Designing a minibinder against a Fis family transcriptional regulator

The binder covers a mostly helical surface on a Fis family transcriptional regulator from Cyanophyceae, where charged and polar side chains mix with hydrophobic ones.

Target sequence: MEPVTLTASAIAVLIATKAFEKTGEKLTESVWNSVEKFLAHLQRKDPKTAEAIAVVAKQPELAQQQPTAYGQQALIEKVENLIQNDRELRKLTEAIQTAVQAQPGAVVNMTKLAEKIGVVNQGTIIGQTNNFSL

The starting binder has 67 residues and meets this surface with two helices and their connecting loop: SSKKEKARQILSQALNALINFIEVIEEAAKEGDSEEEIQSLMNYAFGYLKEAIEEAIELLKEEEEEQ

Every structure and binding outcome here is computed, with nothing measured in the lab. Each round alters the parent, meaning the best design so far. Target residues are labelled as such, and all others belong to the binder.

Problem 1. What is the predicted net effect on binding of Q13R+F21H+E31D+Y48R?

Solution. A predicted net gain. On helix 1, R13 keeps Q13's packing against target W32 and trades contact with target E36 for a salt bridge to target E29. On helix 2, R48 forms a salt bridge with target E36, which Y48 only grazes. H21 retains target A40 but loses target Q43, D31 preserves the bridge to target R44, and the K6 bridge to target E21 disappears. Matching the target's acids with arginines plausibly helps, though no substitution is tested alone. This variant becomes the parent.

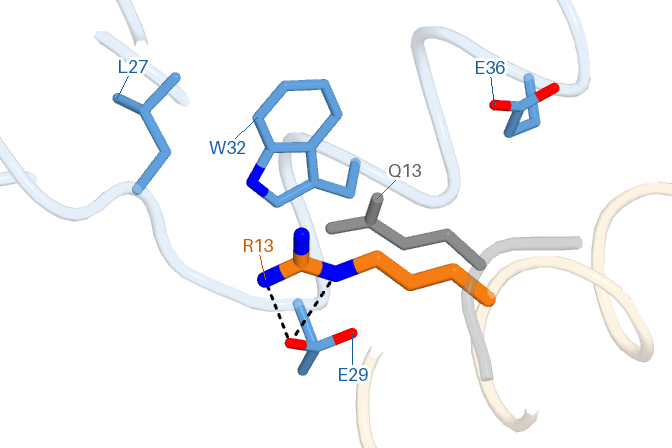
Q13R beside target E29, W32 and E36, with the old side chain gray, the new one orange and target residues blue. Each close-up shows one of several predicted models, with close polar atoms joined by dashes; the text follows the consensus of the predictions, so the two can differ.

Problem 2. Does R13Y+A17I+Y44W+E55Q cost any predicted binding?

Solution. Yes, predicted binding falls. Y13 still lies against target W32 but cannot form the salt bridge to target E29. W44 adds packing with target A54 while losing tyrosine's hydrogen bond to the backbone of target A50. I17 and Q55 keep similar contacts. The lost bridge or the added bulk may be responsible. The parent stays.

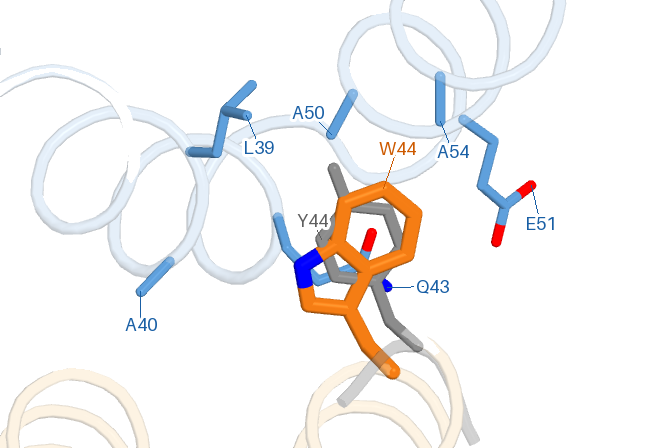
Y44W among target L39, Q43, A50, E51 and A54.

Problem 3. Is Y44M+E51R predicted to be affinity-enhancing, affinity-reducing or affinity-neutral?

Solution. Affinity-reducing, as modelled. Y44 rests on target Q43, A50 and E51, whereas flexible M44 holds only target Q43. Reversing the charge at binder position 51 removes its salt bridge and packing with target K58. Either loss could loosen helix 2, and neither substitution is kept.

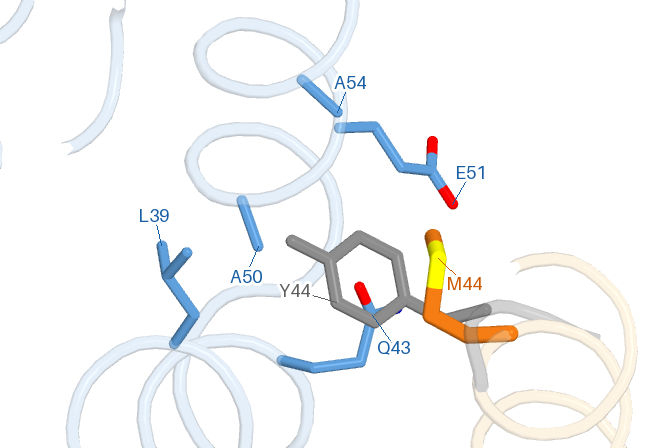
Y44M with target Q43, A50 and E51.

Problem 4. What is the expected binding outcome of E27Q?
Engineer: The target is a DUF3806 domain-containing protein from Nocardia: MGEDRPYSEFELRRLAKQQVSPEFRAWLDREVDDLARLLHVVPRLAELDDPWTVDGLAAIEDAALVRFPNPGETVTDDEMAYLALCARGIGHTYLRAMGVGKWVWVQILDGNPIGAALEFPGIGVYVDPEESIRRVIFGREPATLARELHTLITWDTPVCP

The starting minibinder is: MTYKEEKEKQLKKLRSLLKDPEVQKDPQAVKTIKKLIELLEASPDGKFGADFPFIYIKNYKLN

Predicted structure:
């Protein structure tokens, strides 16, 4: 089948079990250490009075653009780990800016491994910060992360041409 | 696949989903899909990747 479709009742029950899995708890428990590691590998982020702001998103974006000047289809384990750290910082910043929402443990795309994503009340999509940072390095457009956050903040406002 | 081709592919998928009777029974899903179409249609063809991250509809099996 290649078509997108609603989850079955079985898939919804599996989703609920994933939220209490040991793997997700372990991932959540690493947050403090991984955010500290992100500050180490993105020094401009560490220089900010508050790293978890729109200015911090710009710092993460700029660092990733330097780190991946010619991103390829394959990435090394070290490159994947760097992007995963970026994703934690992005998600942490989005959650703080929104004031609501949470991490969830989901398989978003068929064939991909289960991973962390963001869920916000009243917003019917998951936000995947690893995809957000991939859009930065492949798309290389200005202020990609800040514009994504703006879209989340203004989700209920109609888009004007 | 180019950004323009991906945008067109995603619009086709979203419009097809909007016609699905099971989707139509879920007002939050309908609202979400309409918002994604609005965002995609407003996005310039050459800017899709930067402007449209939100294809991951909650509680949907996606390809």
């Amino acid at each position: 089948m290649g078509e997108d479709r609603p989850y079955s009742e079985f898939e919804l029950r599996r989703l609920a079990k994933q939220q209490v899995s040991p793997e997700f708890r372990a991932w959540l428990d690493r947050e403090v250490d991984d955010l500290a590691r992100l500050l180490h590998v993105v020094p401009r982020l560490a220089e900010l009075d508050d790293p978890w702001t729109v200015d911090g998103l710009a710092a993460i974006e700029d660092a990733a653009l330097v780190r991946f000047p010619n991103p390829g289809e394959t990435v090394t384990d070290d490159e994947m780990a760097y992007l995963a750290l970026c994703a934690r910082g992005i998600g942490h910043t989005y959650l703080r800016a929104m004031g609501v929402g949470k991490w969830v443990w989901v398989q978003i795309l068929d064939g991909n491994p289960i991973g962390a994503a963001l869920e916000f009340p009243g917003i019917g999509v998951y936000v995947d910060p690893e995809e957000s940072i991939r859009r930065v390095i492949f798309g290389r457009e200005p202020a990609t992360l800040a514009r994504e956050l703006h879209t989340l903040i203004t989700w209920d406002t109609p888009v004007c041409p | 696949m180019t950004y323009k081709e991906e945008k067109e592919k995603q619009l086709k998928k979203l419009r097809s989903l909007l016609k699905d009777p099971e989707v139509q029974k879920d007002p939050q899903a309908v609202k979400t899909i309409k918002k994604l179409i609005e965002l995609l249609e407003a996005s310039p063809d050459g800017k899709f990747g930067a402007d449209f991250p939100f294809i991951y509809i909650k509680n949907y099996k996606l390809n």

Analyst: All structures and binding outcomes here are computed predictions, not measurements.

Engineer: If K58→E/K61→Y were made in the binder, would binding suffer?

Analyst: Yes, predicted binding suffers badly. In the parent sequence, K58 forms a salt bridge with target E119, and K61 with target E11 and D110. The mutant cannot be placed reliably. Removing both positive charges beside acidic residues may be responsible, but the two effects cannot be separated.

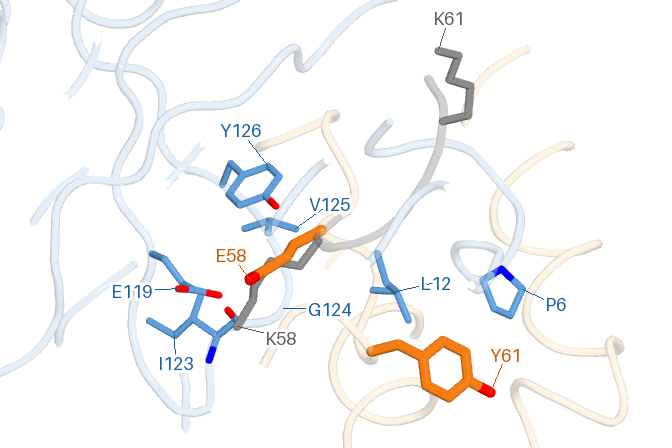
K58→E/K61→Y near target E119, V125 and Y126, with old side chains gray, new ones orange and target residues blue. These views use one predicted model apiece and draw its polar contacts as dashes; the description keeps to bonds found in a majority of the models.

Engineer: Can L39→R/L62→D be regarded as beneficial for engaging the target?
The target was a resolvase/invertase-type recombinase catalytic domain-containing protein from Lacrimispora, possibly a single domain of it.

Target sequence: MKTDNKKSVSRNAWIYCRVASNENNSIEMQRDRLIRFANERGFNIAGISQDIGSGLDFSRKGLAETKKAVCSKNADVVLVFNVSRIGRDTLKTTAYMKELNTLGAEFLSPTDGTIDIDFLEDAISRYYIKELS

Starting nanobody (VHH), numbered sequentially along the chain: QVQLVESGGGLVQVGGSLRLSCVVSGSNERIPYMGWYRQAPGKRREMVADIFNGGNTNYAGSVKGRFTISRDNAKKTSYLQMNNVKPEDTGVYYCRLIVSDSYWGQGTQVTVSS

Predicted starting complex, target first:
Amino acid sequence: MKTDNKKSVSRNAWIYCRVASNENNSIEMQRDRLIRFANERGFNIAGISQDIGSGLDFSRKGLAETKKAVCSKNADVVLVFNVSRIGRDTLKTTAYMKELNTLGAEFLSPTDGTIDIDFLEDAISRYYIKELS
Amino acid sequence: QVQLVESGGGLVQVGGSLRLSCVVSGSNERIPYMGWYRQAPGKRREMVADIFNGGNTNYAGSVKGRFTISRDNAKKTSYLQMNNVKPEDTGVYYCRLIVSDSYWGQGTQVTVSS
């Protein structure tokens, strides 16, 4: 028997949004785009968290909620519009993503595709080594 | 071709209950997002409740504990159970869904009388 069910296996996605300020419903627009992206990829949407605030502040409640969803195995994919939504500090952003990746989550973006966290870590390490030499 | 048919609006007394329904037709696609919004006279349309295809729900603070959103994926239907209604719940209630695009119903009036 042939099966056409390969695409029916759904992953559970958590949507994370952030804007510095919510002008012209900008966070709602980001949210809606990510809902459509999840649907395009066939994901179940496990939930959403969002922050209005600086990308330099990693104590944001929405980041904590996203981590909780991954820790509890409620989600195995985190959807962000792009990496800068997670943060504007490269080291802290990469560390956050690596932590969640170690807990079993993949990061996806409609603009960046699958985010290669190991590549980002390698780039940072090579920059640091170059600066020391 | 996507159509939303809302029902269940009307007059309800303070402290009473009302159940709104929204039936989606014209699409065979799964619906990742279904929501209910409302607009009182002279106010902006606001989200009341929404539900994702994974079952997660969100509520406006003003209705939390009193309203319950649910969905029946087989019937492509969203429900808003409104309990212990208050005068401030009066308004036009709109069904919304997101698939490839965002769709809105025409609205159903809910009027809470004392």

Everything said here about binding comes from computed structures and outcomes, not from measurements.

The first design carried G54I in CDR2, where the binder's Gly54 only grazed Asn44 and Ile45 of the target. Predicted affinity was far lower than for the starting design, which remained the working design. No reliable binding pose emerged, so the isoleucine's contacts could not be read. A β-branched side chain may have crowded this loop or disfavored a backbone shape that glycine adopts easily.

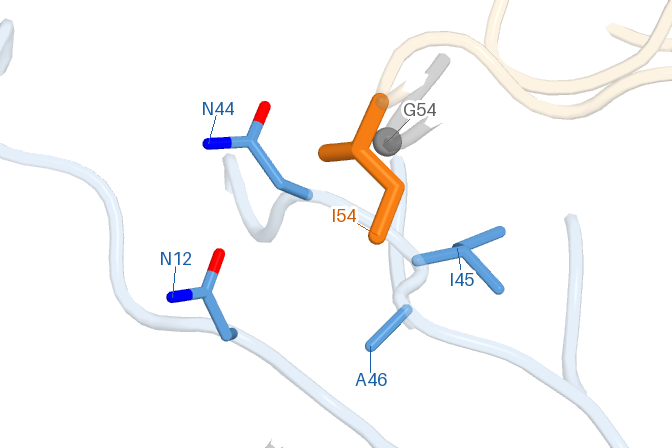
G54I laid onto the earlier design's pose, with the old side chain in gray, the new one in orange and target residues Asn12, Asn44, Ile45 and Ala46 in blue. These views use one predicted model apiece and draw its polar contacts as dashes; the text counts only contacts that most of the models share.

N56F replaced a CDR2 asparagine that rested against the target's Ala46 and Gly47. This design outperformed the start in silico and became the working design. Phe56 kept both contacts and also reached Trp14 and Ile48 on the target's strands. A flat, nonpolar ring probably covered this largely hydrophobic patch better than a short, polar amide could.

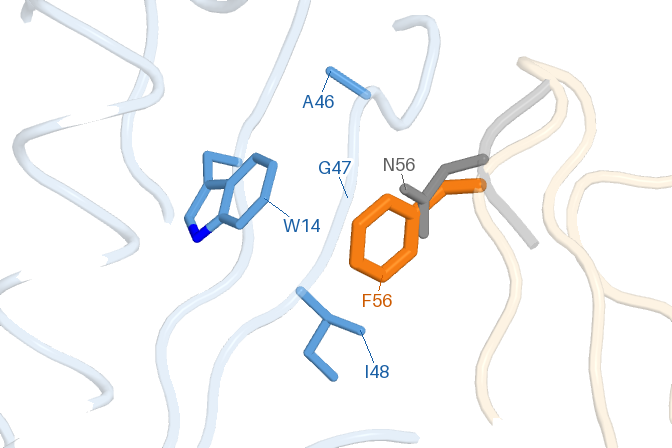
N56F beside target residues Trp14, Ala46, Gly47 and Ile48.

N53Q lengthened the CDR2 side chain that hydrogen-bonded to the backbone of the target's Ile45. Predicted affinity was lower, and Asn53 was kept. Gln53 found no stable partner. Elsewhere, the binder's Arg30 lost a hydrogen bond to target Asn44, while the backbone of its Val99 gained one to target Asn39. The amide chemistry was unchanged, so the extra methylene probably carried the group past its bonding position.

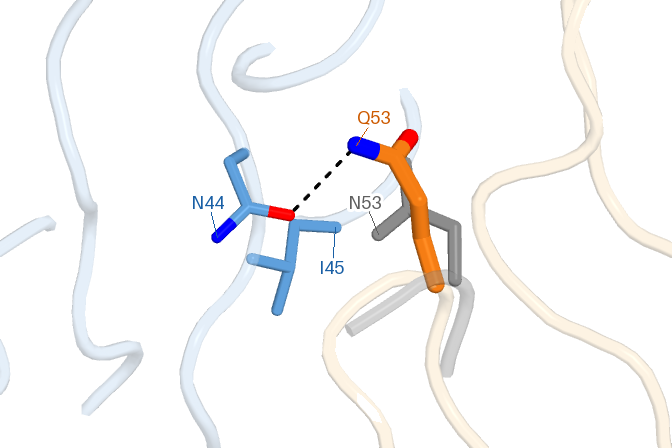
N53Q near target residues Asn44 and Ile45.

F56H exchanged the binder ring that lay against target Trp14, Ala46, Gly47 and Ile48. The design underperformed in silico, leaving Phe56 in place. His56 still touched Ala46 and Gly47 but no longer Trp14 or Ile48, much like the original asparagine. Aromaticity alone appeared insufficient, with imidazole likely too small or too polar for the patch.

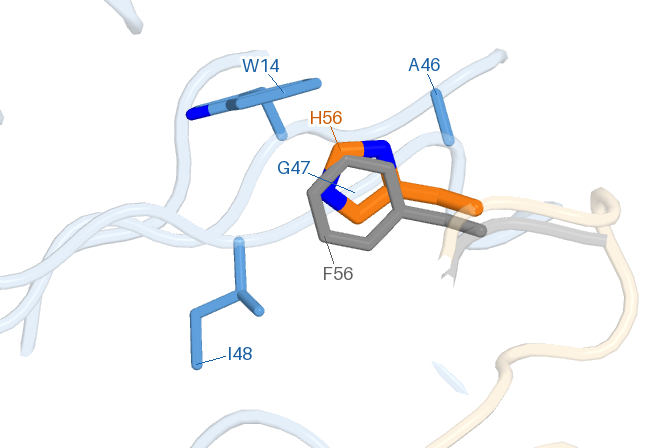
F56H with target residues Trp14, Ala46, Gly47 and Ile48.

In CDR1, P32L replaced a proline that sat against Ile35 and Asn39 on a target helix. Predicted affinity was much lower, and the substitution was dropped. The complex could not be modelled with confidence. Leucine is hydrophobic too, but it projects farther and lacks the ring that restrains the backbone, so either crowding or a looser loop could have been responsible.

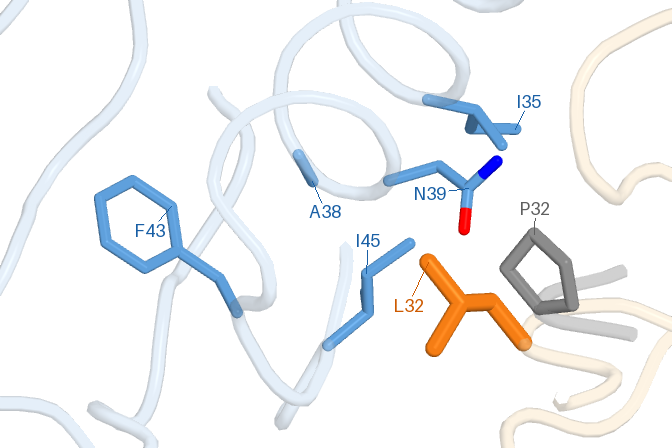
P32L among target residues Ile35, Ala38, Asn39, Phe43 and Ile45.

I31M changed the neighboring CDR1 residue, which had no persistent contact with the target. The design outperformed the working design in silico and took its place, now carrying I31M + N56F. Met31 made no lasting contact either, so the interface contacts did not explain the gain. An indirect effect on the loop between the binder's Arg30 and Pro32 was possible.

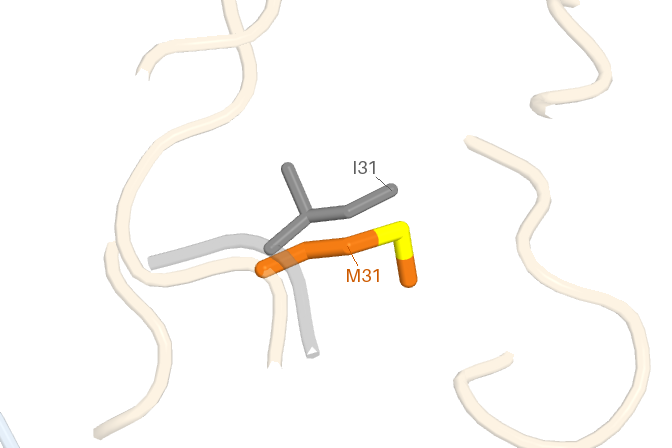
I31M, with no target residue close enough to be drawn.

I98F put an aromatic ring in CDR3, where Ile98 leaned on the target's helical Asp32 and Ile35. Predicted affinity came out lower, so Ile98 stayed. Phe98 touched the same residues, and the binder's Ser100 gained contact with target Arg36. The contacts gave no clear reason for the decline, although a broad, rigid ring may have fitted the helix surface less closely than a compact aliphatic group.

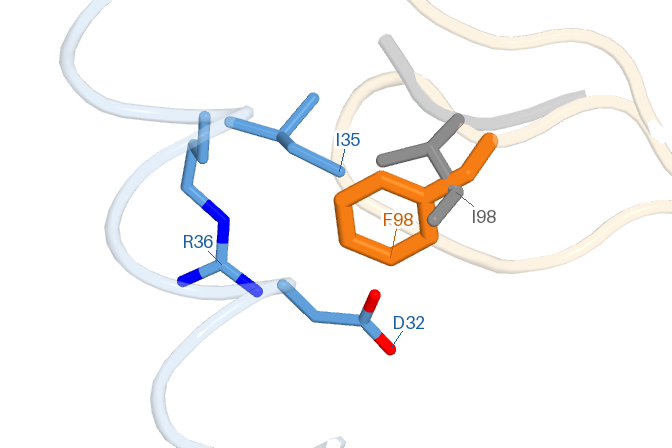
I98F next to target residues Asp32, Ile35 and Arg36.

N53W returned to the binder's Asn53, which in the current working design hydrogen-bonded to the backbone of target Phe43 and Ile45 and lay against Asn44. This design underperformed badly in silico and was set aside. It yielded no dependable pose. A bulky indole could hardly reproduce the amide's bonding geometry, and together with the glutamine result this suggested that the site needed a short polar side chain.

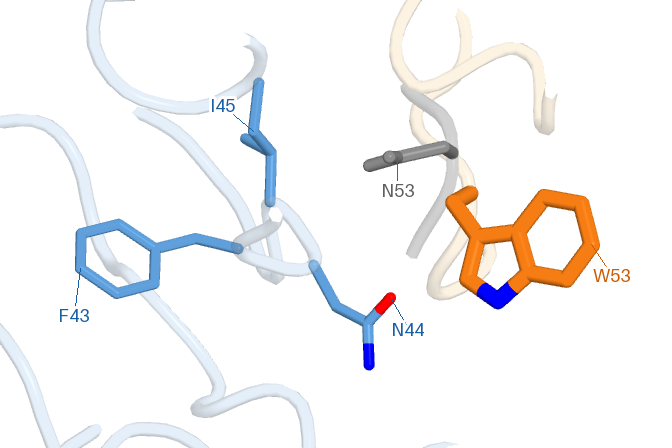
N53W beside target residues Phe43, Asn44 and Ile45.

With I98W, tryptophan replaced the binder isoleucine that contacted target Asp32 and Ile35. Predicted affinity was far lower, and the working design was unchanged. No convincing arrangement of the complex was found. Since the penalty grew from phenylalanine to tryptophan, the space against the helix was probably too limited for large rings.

◆ **Task details**: Exactly the lines running from the top of the records to the line that contains "The starting binder", inclusive, must be set down, and nothing more.

◆ **Solution to the exercise**:
Designing a minibinder against a Fis family transcriptional regulator

The binder covers a mostly helical surface on a Fis family transcriptional regulator from Cyanophyceae, where charged and polar side chains mix with hydrophobic ones.

Target sequence: MEPVTLTASAIAVLIATKAFEKTGEKLTESVWNSVEKFLAHLQRKDPKTAEAIAVVAKQPELAQQQPTAYGQQALIEKVENLIQNDRELRKLTEAIQTAVQAQPGAVVNMTKLAEKIGVVNQGTIIGQTNNFSL

The starting binder has 67 residues and meets this surface with two helices and their connecting loop: SSKKEKARQILSQALNALINFIEVIEEAAKEGDSEEEIQSLMNYAFGYLKEAIEEAIELLKEEEEEQ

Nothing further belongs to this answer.